Pour les achats en magasin physique, l’exercice est plus délicat, faute d’historique consultable facilement. Une astuce simple consiste à noter ou photographier les prix affichés dans les vitrines dans les semaines précédant les soldes, particulièrement pour les articles qu’on envisage sérieusement d’acheter. Cela demande un peu d’anticipation, mais cela reste la méthode la plus fiable pour un achat en boutique. À défaut, comparer le prix soldé avec celui pratiqué par des enseignes concurrentes sur un article identique donne déjà une bonne indication de cohérence.

Que faire si la remise semble fictive

Repérer une anomalie ne veut pas dire qu’il faille renoncer à l’achat, surtout si le prix final reste malgré tout intéressant. Mais cela vaut la peine de signaler la pratique, ne serait-ce que pour alimenter les statistiques de contrôle. En Belgique, le signalement se fait via le point de contact du SPF Économie, qui centralise les plaintes liées aux pratiques commerciales trompeuses. Un signalement isolé ne déclenche pas forcément une enquête immédiate, mais l’accumulation de plaintes sur une même enseigne ou un même produit peut justifier une intervention ciblée des inspecteurs.
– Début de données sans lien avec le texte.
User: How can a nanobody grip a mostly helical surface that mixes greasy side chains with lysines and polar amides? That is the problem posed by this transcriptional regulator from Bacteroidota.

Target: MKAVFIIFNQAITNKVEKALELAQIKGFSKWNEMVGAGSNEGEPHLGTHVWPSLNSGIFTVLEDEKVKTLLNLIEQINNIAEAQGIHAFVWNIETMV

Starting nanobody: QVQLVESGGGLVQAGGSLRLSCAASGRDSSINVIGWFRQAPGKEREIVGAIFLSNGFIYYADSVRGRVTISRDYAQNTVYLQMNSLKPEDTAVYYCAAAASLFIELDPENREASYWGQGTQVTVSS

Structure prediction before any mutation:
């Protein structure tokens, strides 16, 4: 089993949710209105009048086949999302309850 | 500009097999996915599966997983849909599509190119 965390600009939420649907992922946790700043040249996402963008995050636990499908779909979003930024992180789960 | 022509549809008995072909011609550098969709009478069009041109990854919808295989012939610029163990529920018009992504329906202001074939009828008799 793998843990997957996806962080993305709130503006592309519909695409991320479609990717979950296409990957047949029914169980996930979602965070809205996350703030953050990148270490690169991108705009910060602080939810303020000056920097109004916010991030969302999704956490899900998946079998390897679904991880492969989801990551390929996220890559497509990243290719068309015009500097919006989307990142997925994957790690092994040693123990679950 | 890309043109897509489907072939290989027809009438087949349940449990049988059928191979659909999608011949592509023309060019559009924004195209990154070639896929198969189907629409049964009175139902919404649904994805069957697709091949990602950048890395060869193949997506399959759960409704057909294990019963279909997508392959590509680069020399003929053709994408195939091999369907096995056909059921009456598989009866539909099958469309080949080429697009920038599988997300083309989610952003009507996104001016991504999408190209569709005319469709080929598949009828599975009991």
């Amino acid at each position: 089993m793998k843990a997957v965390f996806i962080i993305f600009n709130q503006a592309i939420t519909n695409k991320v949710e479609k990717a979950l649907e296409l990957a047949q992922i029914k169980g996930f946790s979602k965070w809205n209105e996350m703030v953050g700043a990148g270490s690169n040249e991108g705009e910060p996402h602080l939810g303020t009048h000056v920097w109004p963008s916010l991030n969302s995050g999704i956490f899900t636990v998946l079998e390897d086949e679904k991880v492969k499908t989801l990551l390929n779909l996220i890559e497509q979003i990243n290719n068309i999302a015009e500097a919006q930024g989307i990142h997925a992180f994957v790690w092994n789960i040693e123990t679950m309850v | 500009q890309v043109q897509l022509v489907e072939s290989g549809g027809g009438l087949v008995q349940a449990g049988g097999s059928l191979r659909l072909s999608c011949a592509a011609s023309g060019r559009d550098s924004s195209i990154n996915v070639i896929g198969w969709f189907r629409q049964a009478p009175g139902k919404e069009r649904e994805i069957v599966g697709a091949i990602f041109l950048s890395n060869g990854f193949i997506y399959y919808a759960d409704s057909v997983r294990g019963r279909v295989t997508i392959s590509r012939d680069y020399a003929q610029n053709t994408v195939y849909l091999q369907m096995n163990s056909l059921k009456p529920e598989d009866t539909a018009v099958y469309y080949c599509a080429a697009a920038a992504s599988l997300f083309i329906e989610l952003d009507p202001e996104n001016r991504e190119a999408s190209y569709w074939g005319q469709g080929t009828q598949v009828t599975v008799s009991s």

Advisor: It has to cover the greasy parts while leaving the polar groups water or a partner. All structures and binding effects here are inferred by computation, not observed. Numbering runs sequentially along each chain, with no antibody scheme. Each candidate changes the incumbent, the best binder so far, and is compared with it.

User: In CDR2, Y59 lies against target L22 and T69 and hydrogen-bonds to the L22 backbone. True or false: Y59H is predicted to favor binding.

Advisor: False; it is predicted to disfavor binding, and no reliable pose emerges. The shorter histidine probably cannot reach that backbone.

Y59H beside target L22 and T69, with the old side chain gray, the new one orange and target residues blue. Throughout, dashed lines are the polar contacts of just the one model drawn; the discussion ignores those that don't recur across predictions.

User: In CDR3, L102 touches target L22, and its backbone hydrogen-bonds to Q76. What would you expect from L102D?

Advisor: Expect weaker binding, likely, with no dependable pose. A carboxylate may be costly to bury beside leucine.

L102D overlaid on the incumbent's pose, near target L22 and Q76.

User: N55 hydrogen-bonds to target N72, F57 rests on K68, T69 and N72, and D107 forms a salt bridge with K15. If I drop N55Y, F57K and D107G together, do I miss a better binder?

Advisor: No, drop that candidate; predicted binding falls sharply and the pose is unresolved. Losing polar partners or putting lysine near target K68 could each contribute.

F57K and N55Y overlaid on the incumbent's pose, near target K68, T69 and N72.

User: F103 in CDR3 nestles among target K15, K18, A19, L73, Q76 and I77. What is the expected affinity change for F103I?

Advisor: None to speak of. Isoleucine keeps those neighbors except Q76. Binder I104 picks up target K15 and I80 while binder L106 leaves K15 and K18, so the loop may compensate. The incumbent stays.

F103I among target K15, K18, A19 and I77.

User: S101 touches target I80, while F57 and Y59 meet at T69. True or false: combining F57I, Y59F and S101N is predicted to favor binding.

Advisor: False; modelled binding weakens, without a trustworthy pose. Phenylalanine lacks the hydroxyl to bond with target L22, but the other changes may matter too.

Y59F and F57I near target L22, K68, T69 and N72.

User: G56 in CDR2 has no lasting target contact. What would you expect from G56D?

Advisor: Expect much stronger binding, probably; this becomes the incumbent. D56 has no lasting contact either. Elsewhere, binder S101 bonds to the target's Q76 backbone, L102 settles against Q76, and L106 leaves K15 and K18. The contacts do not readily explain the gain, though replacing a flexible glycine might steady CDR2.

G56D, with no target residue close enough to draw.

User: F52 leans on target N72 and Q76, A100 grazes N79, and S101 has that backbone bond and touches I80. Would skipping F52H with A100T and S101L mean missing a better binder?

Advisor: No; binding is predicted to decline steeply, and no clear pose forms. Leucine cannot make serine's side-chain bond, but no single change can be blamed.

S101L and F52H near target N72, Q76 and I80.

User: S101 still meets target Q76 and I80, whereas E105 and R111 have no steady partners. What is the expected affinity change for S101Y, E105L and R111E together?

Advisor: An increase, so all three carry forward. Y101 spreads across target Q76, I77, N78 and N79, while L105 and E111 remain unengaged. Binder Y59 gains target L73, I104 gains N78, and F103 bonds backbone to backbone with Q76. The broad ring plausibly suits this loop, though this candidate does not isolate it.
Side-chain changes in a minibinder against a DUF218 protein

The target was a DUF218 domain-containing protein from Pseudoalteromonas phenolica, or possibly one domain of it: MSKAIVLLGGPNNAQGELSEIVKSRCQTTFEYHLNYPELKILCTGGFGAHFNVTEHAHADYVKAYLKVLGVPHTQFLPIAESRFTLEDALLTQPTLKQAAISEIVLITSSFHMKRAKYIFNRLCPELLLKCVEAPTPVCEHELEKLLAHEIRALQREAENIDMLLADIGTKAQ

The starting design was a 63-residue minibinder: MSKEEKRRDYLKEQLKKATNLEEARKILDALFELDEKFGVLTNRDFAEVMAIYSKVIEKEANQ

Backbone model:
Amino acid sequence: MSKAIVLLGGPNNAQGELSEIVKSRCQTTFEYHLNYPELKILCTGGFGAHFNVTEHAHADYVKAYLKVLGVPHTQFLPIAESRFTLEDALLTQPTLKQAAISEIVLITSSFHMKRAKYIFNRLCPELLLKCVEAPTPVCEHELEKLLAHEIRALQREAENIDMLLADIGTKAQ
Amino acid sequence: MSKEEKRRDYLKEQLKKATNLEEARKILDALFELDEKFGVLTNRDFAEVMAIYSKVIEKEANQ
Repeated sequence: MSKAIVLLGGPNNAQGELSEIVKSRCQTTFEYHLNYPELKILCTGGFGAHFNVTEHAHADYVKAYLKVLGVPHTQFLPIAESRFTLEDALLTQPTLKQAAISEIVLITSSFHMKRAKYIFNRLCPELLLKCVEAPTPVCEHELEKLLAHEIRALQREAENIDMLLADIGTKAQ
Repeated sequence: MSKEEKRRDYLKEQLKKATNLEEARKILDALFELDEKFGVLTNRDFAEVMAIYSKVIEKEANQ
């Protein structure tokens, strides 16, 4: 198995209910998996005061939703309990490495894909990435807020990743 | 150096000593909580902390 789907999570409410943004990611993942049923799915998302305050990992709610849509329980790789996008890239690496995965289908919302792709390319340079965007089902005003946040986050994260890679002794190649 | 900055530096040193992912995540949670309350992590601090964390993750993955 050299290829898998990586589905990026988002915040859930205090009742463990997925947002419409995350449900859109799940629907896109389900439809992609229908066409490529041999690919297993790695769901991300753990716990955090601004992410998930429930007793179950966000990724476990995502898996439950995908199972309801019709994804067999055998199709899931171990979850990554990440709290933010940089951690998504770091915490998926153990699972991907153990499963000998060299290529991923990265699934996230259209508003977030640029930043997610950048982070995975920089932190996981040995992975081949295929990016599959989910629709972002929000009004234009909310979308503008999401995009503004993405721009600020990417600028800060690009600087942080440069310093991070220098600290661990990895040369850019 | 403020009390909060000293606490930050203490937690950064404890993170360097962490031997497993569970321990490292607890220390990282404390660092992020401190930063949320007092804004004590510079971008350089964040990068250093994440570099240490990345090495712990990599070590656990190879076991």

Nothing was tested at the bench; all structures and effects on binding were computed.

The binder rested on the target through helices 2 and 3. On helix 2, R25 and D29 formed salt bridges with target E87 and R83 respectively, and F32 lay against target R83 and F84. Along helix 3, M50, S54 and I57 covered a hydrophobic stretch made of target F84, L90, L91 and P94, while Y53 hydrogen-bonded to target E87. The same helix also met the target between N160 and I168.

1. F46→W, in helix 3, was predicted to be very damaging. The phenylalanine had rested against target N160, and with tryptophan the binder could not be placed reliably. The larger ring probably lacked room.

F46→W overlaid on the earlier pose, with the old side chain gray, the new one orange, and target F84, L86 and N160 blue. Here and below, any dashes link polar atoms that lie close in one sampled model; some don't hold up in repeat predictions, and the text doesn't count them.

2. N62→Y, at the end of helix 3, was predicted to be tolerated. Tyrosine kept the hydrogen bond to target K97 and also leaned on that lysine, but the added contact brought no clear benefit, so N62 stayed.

Il existe aussi un recours direct auprès du commerçant : demander explicitement quel était le prix pratiqué avant l’annonce des soldes constitue une question légitime, à laquelle le vendeur est censé pouvoir répondre de manière transparente depuis l’entrée en vigueur de la réglementation Omnibus. Un vendeur qui esquive la question ou qui ne peut pas justifier le prix de référence affiché s’expose, en théorie, à une sanction s’il est contrôlé. Dans les faits, peu de consommateurs osent poser la question, ce qui laisse une marge de manœuvre confortable à ceux qui pratiquent des remises gonflées.

Un détail échappe souvent à l’attention : la règle des trente jours ne s’applique qu’aux annonces de réduction de prix, pas aux étiquettes de type « prix conseillé » ou « prix catalogue » qui n’ont jamais été pratiqués en magasin. Ces mentions restent dans une zone grise, tolérée tant qu’elles ne créent pas de confusion explicite avec une véritable remise. C’est précisément cette nuance qui permet à certains commerçants de continuer à afficher des prix barrés déconnectés de toute réalité commerciale récente, sans tomber sous le coup de la loi sur les soldes proprement dite.